=== Section Start ===

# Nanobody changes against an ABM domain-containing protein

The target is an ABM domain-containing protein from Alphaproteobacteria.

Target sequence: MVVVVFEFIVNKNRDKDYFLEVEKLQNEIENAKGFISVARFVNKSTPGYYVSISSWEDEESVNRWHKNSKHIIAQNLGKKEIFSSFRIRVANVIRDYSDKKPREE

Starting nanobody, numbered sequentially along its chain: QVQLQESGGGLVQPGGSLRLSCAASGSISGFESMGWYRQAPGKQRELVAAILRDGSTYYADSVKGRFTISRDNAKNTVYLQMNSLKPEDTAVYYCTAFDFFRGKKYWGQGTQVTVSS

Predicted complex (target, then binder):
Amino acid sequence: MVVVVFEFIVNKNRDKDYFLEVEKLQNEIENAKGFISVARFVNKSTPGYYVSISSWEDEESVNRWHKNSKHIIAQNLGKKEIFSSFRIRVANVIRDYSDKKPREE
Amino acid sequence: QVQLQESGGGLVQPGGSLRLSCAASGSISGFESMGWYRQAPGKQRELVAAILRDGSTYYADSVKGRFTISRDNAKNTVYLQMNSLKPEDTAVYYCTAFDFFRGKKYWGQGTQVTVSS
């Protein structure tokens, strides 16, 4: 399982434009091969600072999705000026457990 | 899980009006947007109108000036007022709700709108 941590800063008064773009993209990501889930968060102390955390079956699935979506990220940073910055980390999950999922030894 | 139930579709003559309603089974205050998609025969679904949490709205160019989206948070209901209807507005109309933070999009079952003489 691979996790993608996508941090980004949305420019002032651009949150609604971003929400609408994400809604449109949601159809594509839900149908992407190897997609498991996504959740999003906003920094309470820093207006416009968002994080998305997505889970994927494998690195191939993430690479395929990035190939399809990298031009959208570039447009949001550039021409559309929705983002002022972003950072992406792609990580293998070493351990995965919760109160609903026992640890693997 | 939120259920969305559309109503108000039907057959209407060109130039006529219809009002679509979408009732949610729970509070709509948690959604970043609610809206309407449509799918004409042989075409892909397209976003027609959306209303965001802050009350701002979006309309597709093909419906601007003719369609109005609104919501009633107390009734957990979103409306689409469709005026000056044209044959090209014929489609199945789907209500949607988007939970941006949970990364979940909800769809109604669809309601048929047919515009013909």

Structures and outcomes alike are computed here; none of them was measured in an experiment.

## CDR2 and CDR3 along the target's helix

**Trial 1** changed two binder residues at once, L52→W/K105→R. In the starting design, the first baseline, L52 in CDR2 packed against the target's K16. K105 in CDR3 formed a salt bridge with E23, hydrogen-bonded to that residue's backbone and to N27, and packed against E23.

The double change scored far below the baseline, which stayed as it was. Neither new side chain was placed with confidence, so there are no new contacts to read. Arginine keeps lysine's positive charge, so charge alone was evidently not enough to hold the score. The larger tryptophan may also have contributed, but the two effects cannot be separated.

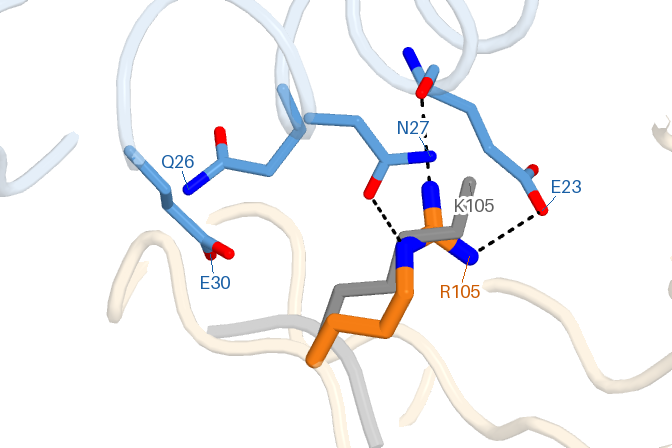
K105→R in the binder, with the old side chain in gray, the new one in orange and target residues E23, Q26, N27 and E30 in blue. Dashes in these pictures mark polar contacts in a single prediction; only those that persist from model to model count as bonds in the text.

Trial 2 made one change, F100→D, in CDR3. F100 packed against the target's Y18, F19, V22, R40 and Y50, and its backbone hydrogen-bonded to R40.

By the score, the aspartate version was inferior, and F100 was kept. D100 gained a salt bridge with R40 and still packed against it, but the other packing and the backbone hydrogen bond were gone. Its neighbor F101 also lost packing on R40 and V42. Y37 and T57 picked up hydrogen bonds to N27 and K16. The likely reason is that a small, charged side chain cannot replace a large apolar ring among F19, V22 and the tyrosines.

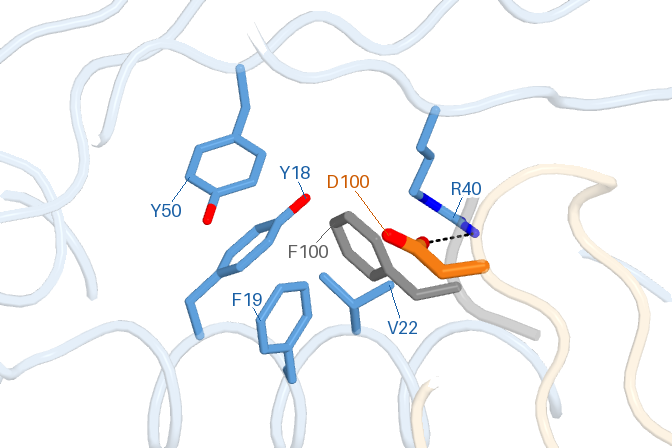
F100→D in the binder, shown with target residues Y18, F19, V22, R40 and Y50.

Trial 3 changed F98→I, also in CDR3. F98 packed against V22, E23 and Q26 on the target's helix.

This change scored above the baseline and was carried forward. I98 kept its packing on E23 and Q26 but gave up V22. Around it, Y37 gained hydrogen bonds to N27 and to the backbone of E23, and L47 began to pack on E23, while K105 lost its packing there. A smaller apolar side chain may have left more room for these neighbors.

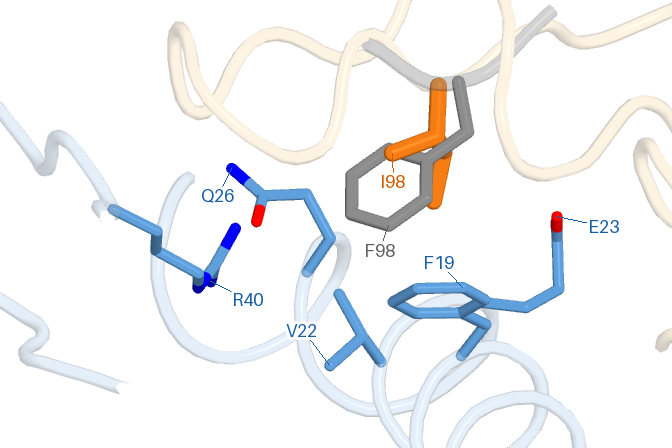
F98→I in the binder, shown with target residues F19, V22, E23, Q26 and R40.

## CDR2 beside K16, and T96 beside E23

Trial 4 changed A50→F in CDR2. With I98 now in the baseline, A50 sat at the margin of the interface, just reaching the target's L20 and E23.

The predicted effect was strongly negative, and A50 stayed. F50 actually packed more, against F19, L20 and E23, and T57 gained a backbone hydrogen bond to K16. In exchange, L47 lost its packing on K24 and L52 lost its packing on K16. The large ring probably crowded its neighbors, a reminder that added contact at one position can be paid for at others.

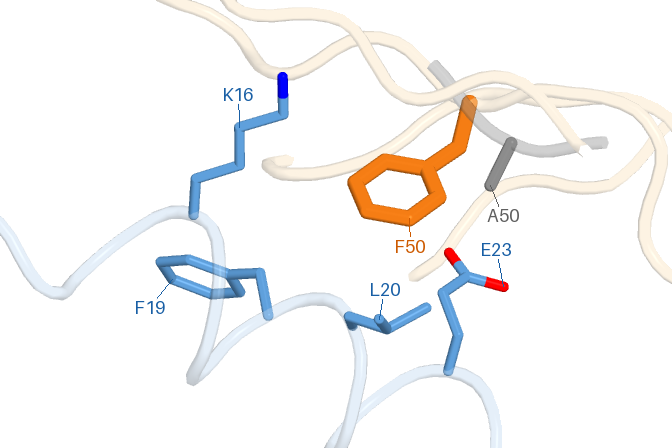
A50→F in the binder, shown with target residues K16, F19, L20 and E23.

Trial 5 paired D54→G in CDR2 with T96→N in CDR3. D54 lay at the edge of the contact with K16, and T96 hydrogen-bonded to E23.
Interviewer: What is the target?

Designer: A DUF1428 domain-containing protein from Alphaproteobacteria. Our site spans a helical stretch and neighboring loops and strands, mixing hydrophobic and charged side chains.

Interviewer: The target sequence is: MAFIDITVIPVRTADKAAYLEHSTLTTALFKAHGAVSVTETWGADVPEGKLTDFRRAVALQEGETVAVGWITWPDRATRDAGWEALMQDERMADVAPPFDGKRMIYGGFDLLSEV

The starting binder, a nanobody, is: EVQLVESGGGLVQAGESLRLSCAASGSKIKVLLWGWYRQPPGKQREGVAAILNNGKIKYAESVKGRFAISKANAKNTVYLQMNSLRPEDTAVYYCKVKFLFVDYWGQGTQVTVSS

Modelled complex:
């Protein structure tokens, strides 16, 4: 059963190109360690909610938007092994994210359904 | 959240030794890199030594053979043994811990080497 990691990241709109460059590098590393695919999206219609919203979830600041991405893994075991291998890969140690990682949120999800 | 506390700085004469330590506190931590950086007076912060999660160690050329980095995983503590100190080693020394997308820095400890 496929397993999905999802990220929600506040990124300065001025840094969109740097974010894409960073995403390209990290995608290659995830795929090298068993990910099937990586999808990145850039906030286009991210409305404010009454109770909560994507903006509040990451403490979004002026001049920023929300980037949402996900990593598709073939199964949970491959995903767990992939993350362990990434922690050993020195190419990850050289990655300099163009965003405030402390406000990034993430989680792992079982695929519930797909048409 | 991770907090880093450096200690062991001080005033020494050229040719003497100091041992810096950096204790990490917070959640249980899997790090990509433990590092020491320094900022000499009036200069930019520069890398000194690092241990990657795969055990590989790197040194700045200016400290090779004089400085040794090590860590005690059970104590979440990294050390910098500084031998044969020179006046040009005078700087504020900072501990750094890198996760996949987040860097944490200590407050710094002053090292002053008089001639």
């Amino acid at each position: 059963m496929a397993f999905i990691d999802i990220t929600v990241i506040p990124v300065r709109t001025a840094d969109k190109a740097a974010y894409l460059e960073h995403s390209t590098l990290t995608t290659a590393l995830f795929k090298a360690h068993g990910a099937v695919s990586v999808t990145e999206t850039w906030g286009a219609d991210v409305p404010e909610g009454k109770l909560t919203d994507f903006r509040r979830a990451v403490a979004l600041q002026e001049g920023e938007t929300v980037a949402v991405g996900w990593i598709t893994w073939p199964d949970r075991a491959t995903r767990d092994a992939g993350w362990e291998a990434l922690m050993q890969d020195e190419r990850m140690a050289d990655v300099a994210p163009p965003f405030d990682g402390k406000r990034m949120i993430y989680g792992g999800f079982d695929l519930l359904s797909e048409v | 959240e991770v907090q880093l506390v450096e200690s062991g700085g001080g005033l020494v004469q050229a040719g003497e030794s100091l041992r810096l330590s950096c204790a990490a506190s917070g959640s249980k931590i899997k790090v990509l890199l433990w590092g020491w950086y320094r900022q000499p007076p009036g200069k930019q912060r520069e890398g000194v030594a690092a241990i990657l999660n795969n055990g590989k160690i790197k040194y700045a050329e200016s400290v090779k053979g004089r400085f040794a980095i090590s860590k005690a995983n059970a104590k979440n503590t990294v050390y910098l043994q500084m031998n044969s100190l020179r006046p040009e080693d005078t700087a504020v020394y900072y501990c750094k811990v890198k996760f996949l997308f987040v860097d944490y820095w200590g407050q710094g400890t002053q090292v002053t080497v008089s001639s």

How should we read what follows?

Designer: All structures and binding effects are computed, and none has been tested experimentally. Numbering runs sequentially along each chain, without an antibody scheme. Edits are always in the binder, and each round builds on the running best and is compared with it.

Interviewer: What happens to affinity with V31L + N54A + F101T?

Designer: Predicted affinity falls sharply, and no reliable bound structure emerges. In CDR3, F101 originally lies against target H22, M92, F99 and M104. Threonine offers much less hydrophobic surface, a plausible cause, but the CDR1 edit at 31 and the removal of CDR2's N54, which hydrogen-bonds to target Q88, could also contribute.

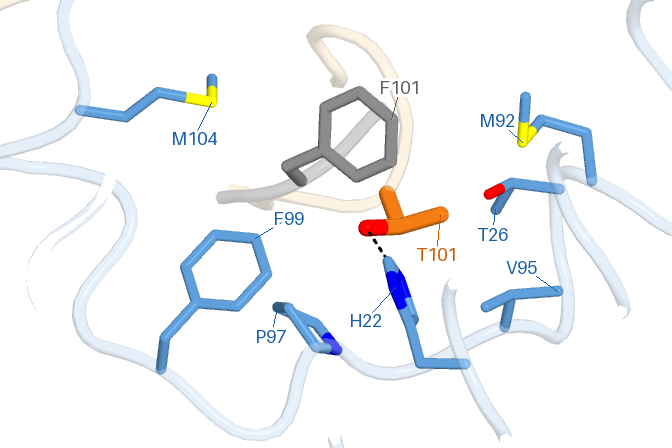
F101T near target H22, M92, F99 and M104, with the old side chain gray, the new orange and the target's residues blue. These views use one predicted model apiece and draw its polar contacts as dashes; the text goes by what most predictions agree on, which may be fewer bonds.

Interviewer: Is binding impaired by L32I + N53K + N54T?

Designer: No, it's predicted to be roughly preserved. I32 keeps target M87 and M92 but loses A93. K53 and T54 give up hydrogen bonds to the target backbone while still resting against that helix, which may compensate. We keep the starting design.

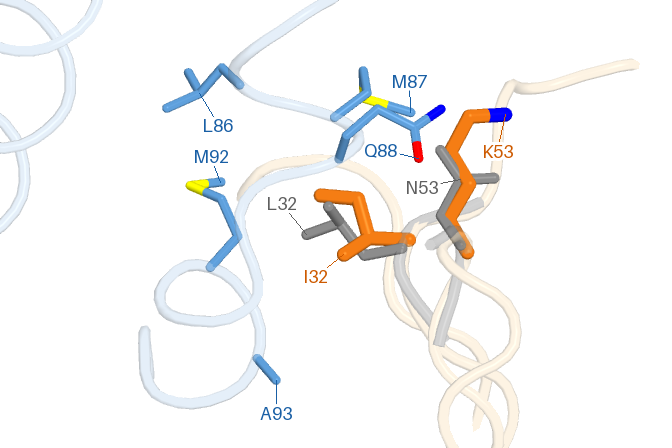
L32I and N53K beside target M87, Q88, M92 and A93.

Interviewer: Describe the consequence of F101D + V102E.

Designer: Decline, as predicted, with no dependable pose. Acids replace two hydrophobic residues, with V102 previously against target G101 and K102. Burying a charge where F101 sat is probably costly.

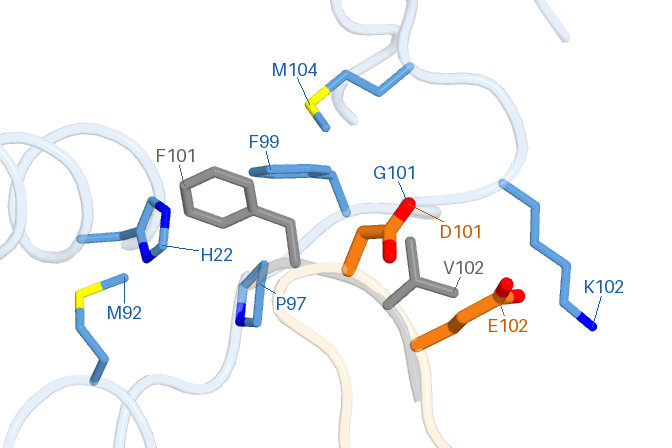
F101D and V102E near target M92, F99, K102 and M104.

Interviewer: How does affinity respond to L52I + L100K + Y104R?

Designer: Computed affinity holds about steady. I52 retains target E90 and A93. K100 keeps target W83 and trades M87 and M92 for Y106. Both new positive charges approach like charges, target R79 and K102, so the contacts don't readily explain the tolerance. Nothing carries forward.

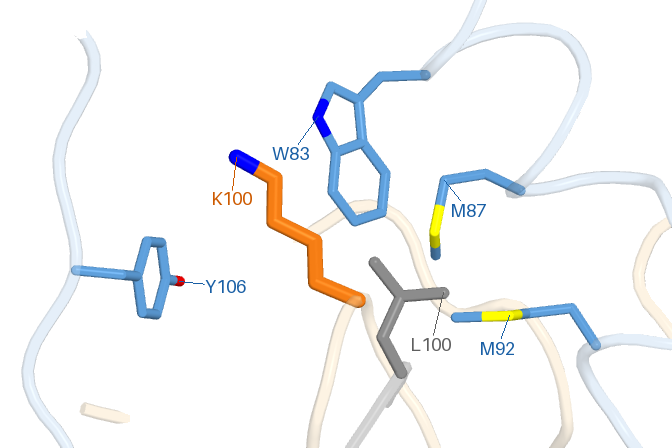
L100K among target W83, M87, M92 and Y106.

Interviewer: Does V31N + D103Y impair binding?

=== Section End ===

▸ ASSIGNMENT
Copy the entries above exactly from the line with "F101D and V102E" down to their last line, both ends included. Do not copy any pictures.

▸ ANSWER BELOW
F101D and V102E near target M92, F99, K102 and M104.

Interviewer: How does affinity respond to L52I + L100K + Y104R?

Designer: Computed affinity holds about steady. I52 retains target E90 and A93. K100 keeps target W83 and trades M87 and M92 for Y106. Both new positive charges approach like charges, target R79 and K102, so the contacts don't readily explain the tolerance. Nothing carries forward.

L100K among target W83, M87, M92 and Y106.

Interviewer: Does V31N + D103Y impair binding?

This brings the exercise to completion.